Korelasyon test sonuçlarına göre, BKİ ve PUKİ ölçüm değerleri farkları arasında anlamlı bir ilişki tespit edilememiştir. Buna göre çalışmamızda Uyku Kalitesi indeks düzeylerinin azalmasında kilo kaybından ziyade hipnoterapinin etkisi olduğu söylenebilir.
Her ne kadar hipnoterapinin obezite hastalarındaki uyku üzerine olan etkilerini inceleyen çalışmaya rastlanmaması araştırmamızı değerli kılsa da, çalışmamızın çeşitli sınırlılıkları vardır.
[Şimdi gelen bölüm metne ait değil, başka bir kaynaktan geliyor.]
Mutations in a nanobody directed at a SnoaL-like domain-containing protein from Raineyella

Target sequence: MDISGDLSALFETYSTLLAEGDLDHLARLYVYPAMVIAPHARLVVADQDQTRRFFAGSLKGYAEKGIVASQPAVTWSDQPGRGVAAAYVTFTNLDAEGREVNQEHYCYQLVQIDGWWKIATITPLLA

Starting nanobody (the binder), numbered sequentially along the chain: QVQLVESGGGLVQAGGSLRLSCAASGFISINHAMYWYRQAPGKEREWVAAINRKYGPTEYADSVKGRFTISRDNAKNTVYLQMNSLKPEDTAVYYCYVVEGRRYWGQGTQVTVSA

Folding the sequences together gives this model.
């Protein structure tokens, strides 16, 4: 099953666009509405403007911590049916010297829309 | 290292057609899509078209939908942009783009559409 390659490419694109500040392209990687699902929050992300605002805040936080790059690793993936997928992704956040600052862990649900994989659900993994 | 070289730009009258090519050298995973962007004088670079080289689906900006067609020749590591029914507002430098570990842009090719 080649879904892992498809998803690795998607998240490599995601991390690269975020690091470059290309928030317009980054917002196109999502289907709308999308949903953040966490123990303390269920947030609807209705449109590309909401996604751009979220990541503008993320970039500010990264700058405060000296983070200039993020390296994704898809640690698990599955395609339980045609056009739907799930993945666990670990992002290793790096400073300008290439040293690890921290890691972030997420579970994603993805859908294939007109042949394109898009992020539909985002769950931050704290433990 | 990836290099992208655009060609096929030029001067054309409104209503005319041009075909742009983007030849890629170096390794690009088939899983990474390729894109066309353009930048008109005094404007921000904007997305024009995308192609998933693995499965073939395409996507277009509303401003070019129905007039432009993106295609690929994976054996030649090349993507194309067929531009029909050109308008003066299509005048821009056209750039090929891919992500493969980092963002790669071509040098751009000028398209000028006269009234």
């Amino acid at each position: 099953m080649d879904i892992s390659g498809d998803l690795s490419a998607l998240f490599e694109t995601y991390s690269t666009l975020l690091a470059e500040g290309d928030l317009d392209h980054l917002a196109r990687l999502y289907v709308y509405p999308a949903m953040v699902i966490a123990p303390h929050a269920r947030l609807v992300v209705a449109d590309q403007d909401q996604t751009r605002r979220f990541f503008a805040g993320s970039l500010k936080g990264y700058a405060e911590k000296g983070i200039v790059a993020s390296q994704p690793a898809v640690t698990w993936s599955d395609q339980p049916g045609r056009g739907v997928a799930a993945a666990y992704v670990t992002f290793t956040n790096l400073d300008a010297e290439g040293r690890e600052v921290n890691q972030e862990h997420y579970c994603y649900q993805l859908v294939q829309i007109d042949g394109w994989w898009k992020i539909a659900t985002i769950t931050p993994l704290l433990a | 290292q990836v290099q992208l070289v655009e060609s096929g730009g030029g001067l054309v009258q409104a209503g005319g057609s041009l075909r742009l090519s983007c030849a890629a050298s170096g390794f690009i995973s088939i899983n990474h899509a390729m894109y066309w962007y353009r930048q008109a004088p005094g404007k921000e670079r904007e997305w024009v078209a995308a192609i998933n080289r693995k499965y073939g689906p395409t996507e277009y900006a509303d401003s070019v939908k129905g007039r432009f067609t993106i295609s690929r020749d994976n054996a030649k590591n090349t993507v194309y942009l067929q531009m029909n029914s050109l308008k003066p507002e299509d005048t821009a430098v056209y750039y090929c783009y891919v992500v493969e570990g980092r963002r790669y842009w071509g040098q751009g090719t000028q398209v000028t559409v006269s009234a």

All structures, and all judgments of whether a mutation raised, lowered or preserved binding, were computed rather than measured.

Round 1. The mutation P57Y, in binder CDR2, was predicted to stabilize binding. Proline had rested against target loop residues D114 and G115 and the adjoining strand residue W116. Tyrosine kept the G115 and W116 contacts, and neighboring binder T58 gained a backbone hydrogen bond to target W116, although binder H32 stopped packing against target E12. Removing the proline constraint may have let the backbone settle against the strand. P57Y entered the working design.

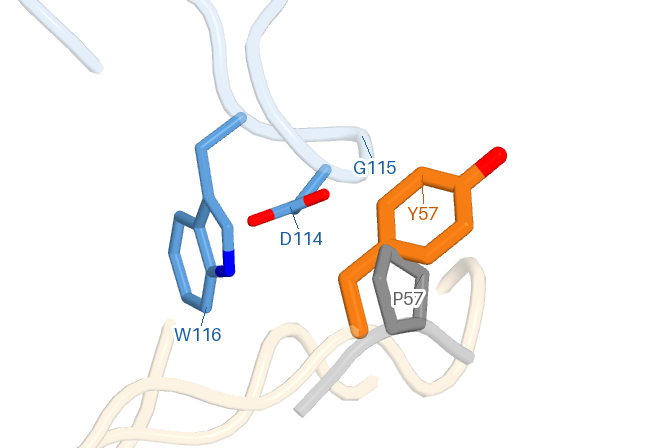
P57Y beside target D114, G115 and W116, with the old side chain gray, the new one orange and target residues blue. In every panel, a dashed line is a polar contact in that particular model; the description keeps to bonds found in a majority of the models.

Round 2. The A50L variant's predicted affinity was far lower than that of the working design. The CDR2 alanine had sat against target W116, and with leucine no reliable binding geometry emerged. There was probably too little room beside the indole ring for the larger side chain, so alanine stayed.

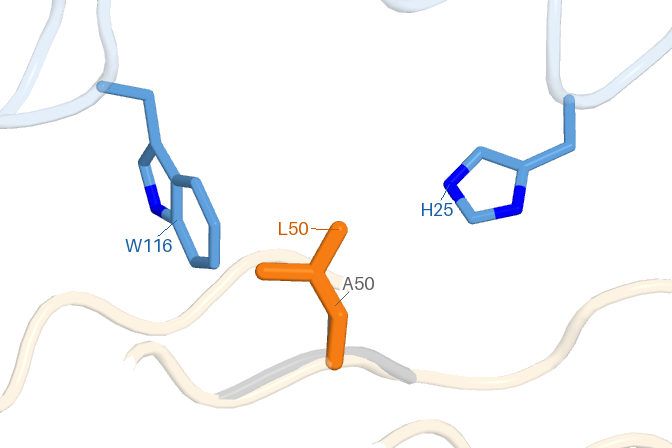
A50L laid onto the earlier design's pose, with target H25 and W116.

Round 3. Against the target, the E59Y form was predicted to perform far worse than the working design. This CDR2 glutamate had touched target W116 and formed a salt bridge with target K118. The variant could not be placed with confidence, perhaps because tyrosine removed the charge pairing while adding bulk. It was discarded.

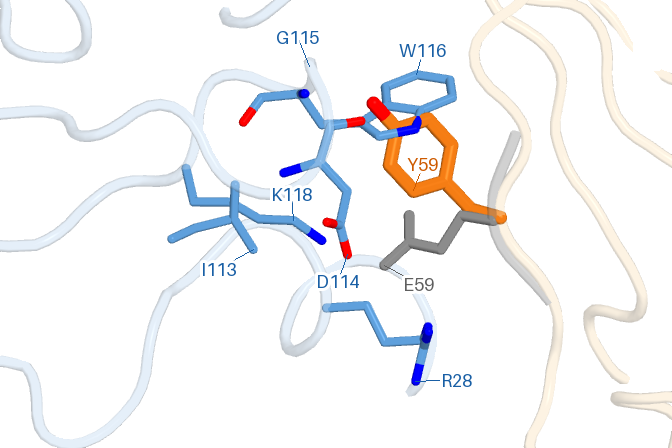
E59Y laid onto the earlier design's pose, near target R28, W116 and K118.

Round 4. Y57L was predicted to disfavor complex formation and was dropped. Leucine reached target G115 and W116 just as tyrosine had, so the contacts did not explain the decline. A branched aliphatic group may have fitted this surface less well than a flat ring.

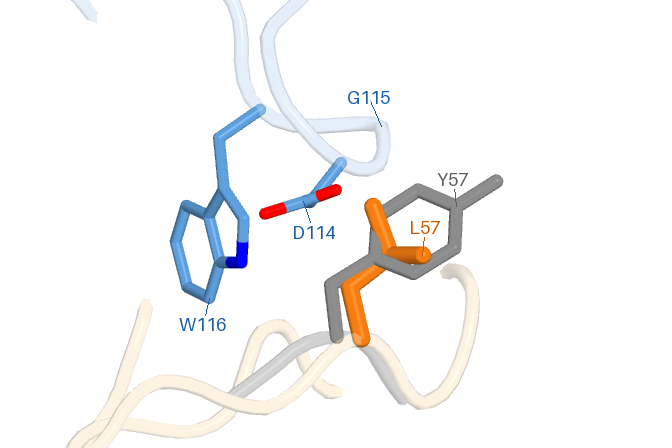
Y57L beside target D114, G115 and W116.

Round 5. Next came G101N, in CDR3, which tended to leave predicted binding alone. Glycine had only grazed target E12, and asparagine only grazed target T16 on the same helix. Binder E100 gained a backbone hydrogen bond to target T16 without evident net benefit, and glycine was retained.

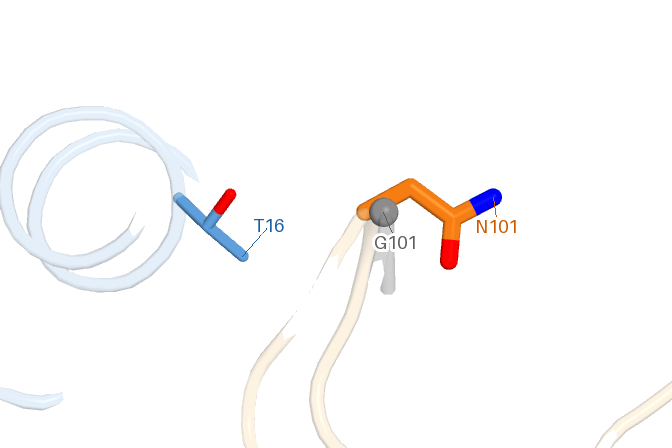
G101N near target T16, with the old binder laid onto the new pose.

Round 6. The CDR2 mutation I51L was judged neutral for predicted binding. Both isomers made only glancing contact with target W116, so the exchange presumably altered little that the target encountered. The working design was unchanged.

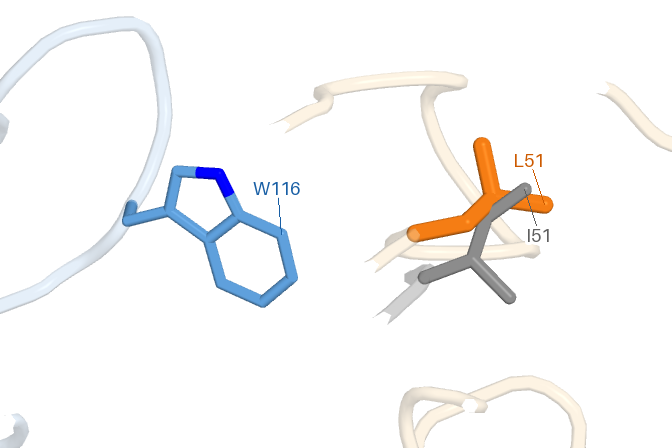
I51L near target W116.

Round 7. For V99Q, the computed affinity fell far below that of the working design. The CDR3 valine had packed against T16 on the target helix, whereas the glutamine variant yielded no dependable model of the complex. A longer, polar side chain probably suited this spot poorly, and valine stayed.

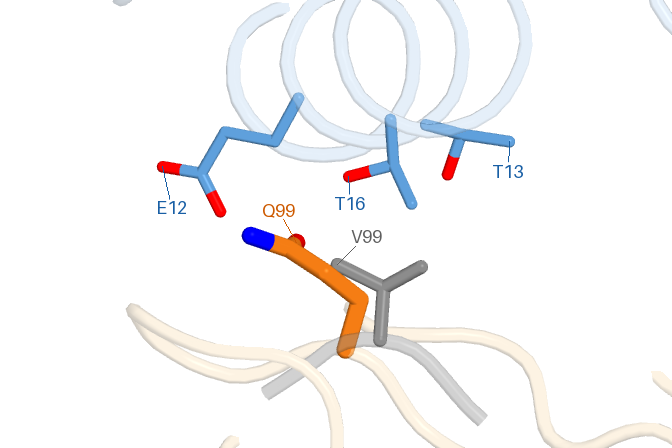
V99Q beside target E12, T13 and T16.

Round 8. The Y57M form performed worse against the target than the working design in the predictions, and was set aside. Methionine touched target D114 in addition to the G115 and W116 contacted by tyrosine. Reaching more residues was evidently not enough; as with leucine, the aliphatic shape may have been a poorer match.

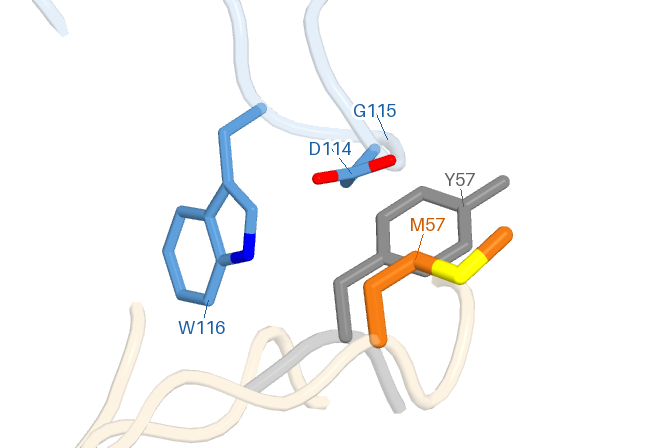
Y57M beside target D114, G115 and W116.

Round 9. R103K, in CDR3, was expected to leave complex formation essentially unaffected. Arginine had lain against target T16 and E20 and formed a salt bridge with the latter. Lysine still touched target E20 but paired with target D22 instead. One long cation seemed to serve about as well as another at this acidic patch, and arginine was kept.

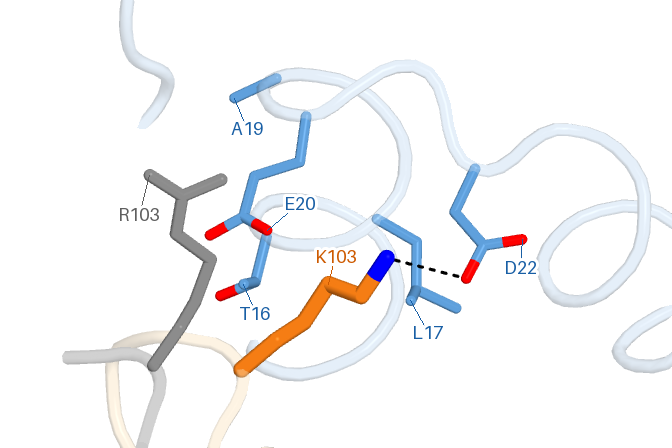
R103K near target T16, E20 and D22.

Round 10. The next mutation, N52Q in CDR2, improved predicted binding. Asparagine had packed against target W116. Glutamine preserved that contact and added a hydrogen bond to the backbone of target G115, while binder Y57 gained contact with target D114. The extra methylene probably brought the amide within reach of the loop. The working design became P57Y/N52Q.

Kontrol grubunun olmaması, katılımcı sayısının nispeten düşük olması ve çalışma için PUKİ dışında uyku bozukluklarını tespit eden yöntemlerin dahil edilmemesi çalışmamızın sınırlılıklarındandır.
Sonuç
Günümüzde obezite ve uyku bozuklukları hem tek başlarına hem de birlikte oldukça sık görülen tıbbi durumlardır. Bu araştırma obezite tedavisinde hipnoterapinin, obezite hastalarındaki uyku kalite düzeylerinin iyileştirilmesinde etkili olduğunu gösterdi. Hipnoterapinin kolay uygulanması, ucuz olması, etkili olması, yan etki potansiyelinin olmaması, gerek tek başına gerekse diğer tedavilere eklenerek uygulanması avantajlarıdır.
Araştırmamızın bir ön çalışma olarak değerlendirilmesi uygundur. Bu alanda kontrol grubu oluşturarak, daha fazla kişide ve daha uzun vadede etkinliği inceleyecek yeni çalışmalara ihtiyaç vardır.
Bildiri: Bu çalışmanın ilk verileri; 18. Ulusal Uyku Tıbbı Kongresi’nde sözel bildiri olarak sunulmuştur.